## The task
Print out the data precisely as it appears here, with no pictures.

· · ·

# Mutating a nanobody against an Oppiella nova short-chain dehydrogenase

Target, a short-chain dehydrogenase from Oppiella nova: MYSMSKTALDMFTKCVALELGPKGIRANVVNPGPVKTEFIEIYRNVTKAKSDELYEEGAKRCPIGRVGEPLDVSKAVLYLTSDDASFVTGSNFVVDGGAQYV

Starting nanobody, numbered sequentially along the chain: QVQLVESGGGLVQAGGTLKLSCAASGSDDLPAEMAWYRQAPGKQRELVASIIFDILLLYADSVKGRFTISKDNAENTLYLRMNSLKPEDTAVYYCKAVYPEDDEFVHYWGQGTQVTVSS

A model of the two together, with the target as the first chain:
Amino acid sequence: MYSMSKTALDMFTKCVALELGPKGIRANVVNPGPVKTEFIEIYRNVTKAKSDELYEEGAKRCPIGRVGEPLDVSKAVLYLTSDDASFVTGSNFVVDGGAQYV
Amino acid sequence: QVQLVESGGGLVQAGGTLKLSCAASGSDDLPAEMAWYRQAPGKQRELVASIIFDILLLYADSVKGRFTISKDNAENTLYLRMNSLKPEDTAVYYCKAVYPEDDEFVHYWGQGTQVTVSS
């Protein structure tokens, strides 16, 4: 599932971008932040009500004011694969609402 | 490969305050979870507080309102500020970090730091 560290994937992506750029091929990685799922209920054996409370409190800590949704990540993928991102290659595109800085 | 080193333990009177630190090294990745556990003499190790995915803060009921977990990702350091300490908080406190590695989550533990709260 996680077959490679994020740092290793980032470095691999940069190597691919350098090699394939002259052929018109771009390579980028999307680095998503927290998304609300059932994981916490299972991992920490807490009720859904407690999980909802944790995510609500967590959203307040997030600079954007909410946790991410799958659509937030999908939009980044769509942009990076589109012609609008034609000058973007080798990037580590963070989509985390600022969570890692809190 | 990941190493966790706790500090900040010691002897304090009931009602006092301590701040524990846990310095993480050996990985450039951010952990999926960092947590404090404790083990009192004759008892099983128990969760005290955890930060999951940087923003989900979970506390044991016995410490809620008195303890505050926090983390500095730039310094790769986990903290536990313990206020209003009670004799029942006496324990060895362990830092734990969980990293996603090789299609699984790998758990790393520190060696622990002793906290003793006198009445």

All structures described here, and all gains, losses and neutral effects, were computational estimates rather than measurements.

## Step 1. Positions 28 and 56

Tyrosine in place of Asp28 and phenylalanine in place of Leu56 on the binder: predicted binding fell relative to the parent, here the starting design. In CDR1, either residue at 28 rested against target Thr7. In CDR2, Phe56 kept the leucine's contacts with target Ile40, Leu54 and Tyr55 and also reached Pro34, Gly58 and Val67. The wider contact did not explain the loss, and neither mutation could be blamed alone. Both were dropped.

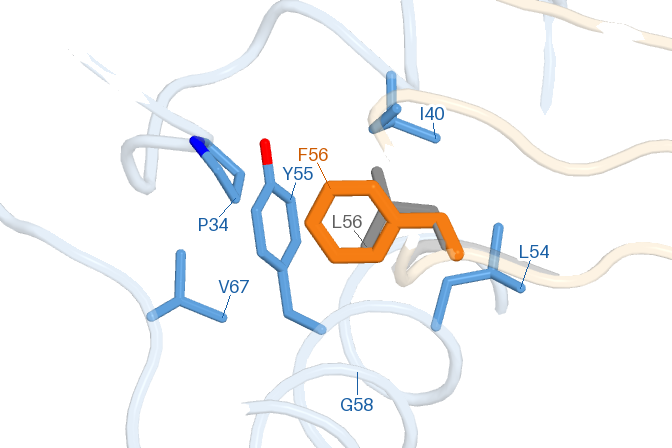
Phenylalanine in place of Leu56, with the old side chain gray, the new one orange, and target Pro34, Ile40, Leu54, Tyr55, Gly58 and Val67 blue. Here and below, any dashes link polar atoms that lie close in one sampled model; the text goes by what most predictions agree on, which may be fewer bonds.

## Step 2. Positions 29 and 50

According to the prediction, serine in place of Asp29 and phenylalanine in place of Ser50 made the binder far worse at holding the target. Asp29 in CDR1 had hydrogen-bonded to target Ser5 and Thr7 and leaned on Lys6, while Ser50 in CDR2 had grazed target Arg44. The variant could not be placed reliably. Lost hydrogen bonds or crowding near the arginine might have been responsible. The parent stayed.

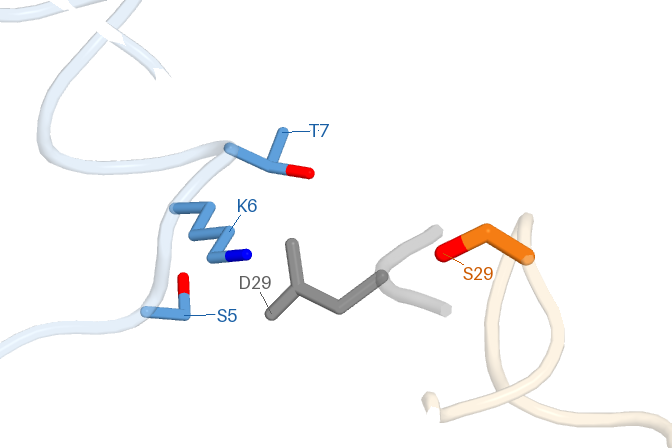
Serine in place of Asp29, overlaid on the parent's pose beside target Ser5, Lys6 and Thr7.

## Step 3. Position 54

· · ·

## Your solution
# Mutating a nanobody against an Oppiella nova short-chain dehydrogenase

Target, a short-chain dehydrogenase from Oppiella nova: MYSMSKTALDMFTKCVALELGPKGIRANVVNPGPVKTEFIEIYRNVTKAKSDELYEEGAKRCPIGRVGEPLDVSKAVLYLTSDDASFVTGSNFVVDGGAQYV

Starting nanobody, numbered sequentially along the chain: QVQLVESGGGLVQAGGTLKLSCAASGSDDLPAEMAWYRQAPGKQRELVASIIFDILLLYADSVKGRFTISKDNAENTLYLRMNSLKPEDTAVYYCKAVYPEDDEFVHYWGQGTQVTVSS

A model of the two together, with the target as the first chain:
Amino acid sequence: MYSMSKTALDMFTKCVALELGPKGIRANVVNPGPVKTEFIEIYRNVTKAKSDELYEEGAKRCPIGRVGEPLDVSKAVLYLTSDDASFVTGSNFVVDGGAQYV
Amino acid sequence: QVQLVESGGGLVQAGGTLKLSCAASGSDDLPAEMAWYRQAPGKQRELVASIIFDILLLYADSVKGRFTISKDNAENTLYLRMNSLKPEDTAVYYCKAVYPEDDEFVHYWGQGTQVTVSS
């Protein structure tokens, strides 16, 4: 599932971008932040009500004011694969609402 | 490969305050979870507080309102500020970090730091 560290994937992506750029091929990685799922209920054996409370409190800590949704990540993928991102290659595109800085 | 080193333990009177630190090294990745556990003499190790995915803060009921977990990702350091300490908080406190590695989550533990709260 996680077959490679994020740092290793980032470095691999940069190597691919350098090699394939002259052929018109771009390579980028999307680095998503927290998304609300059932994981916490299972991992920490807490009720859904407690999980909802944790995510609500967590959203307040997030600079954007909410946790991410799958659509937030999908939009980044769509942009990076589109012609609008034609000058973007080798990037580590963070989509985390600022969570890692809190 | 990941190493966790706790500090900040010691002897304090009931009602006092301590701040524990846990310095993480050996990985450039951010952990999926960092947590404090404790083990009192004759008892099983128990969760005290955890930060999951940087923003989900979970506390044991016995410490809620008195303890505050926090983390500095730039310094790769986990903290536990313990206020209003009670004799029942006496324990060895362990830092734990969980990293996603090789299609699984790998758990790393520190060696622990002793906290003793006198009445």

All structures described here, and all gains, losses and neutral effects, were computational estimates rather than measurements.

## Step 1. Positions 28 and 56

Tyrosine in place of Asp28 and phenylalanine in place of Leu56 on the binder: predicted binding fell relative to the parent, here the starting design. In CDR1, either residue at 28 rested against target Thr7. In CDR2, Phe56 kept the leucine's contacts with target Ile40, Leu54 and Tyr55 and also reached Pro34, Gly58 and Val67. The wider contact did not explain the loss, and neither mutation could be blamed alone. Both were dropped.

Phenylalanine in place of Leu56, with the old side chain gray, the new one orange, and target Pro34, Ile40, Leu54, Tyr55, Gly58 and Val67 blue. Here and below, any dashes link polar atoms that lie close in one sampled model; the text goes by what most predictions agree on, which may be fewer bonds.

## Step 2. Positions 29 and 50

According to the prediction, serine in place of Asp29 and phenylalanine in place of Ser50 made the binder far worse at holding the target. Asp29 in CDR1 had hydrogen-bonded to target Ser5 and Thr7 and leaned on Lys6, while Ser50 in CDR2 had grazed target Arg44. The variant could not be placed reliably. Lost hydrogen bonds or crowding near the arginine might have been responsible. The parent stayed.

Serine in place of Asp29, overlaid on the parent's pose beside target Ser5, Lys6 and Thr7.

## Step 3. Position 54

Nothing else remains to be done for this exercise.